Running the country's rail network and its most prominent stations is never going to earn you plaudits, no matter what good you do. When trains are late and track is being relaid for safety purposes, Network Rail will inevitably get the blame, even though it doesn't run the franchises and has to upgrade the creaking rail infrastructure.
But even Sir David, who was under such scrutiny at the Olympics Delivery Authority, must be shocked that his £99,082 bonus has been so highlighted. Compare that with a predecessor, Iain Coucher, who took home a £641,000 bonus on top of a £631,000 base salary in 2010.
Sir David, frankly, looks like pretty good value for money, particularly given his efforts to commercialise the organisation by hunting out lucrative advisory work overseas. Put his recent success on top of that and you have to think the UK is lucky to have retained his services.
But Network Rail's debt burden continues to be a concern. Yesterday, it emerged that net debt had jumped £3bn to more than £30bn in the year to April.

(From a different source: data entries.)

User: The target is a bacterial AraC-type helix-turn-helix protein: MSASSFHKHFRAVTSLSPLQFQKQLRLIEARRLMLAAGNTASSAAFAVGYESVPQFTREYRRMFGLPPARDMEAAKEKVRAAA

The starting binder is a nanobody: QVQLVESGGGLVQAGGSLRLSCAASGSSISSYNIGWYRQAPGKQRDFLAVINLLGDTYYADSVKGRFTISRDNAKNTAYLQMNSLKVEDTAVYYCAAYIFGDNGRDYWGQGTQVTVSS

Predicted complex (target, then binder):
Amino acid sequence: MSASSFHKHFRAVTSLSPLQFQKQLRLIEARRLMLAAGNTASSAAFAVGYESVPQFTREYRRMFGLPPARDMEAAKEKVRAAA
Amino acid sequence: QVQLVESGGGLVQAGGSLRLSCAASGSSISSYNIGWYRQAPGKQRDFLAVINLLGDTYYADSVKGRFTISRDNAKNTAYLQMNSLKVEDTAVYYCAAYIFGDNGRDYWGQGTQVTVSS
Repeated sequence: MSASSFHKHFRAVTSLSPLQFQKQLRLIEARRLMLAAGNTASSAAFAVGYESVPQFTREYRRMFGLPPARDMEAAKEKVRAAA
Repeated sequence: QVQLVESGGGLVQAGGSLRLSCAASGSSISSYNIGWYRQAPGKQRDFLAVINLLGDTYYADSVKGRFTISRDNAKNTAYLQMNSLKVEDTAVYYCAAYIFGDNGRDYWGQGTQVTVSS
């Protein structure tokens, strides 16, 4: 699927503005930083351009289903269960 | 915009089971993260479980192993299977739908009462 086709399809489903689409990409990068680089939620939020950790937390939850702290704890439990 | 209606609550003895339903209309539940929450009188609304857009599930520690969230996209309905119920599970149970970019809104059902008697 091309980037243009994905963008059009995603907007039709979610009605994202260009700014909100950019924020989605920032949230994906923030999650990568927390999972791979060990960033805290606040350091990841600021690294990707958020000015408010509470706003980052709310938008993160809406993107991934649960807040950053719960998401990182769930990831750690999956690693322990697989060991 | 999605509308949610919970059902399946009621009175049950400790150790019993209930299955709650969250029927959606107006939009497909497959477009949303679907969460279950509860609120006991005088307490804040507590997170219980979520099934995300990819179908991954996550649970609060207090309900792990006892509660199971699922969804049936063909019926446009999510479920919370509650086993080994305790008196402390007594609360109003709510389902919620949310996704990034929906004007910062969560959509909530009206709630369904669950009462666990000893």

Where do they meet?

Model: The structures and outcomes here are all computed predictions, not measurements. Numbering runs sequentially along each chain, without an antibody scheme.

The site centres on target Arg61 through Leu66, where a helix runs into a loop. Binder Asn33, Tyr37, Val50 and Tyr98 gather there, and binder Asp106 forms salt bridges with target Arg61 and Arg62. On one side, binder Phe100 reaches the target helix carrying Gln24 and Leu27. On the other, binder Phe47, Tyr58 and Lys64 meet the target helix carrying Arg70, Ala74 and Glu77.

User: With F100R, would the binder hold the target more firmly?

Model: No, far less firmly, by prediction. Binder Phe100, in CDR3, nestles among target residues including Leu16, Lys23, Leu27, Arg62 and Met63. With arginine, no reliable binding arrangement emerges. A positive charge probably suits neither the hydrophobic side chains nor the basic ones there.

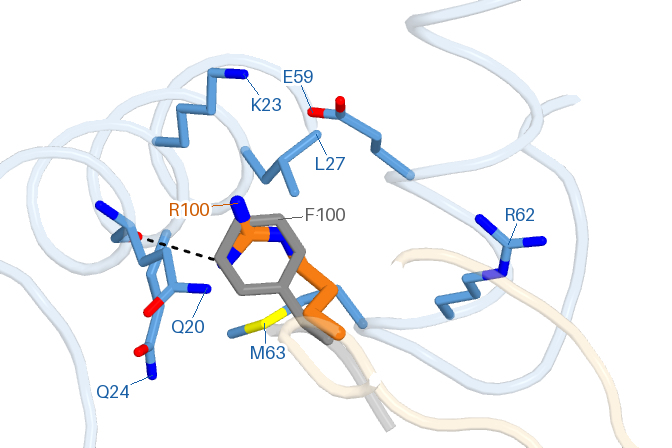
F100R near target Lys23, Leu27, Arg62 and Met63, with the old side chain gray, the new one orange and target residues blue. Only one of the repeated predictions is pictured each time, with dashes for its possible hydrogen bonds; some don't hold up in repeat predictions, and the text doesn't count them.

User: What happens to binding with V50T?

Let's make an utterly irrelevant set of comparisons to try to put that figure into some sort of context. That debt is more than the GDP of Albania, Estonia or Equatorial Guinea; I'm not sure how well run their railways are, but those countries certainly wouldn't (or be able to) borrow that much on getting people from a to b. Now, Network Rail quite fairly points out that the figure is so eye-watering because it is spending £14m a day on tracks, signalling and expanding the railways. Yet fewer trains ran on time last year than in the previous 12 months, and that is the statistic commuters really care about.
What Network Rail should also point out is how terribly precarious is the nature of that debt. Those of us who write often on infrastructure and transport were guilty of missing a massive story towards the end of last year, when Network Rail was sweating over having to renegotiate around £14.5bn of its bonds.
Most commentators were preparing for the Office of National Statistics to change how the Retail Price Index, the key inflation measure, was calculated in January. Surprisingly, no alteration was made, which came as a huge relief to Network Rail.
Any change would have, in the words of non-executive director Mike Firth, "trigger[ed] a mandatory redemption event" on those bonds, as it would have changed the basis on which the debt was issued. As well as the time it would have taken to renegotiate all those deals, Network Rail could have found itself having to pay more on that debt, sucking money out of track improvements and station refits.
A rail insider has even claimed the size of the debt would have meant the Government would have been compelled to come in and help Network Rail repay some or even all of the £14.5bn. The organisation has said it would have made sure the result of any negotiations would have left neither issuer nor noteholder any worse off, but that seems to be over-relying on the public spirit of the suits in the money markets.
Unfortunately for Sir David, and to the frustration of many of his fellow board members, few will ever praise his and their successes at Network Rail. The Olympics was seven years of hard graft and criticism followed by a fortnight's celebration.
With Network Rail, there's never a straight two weeks of bliss.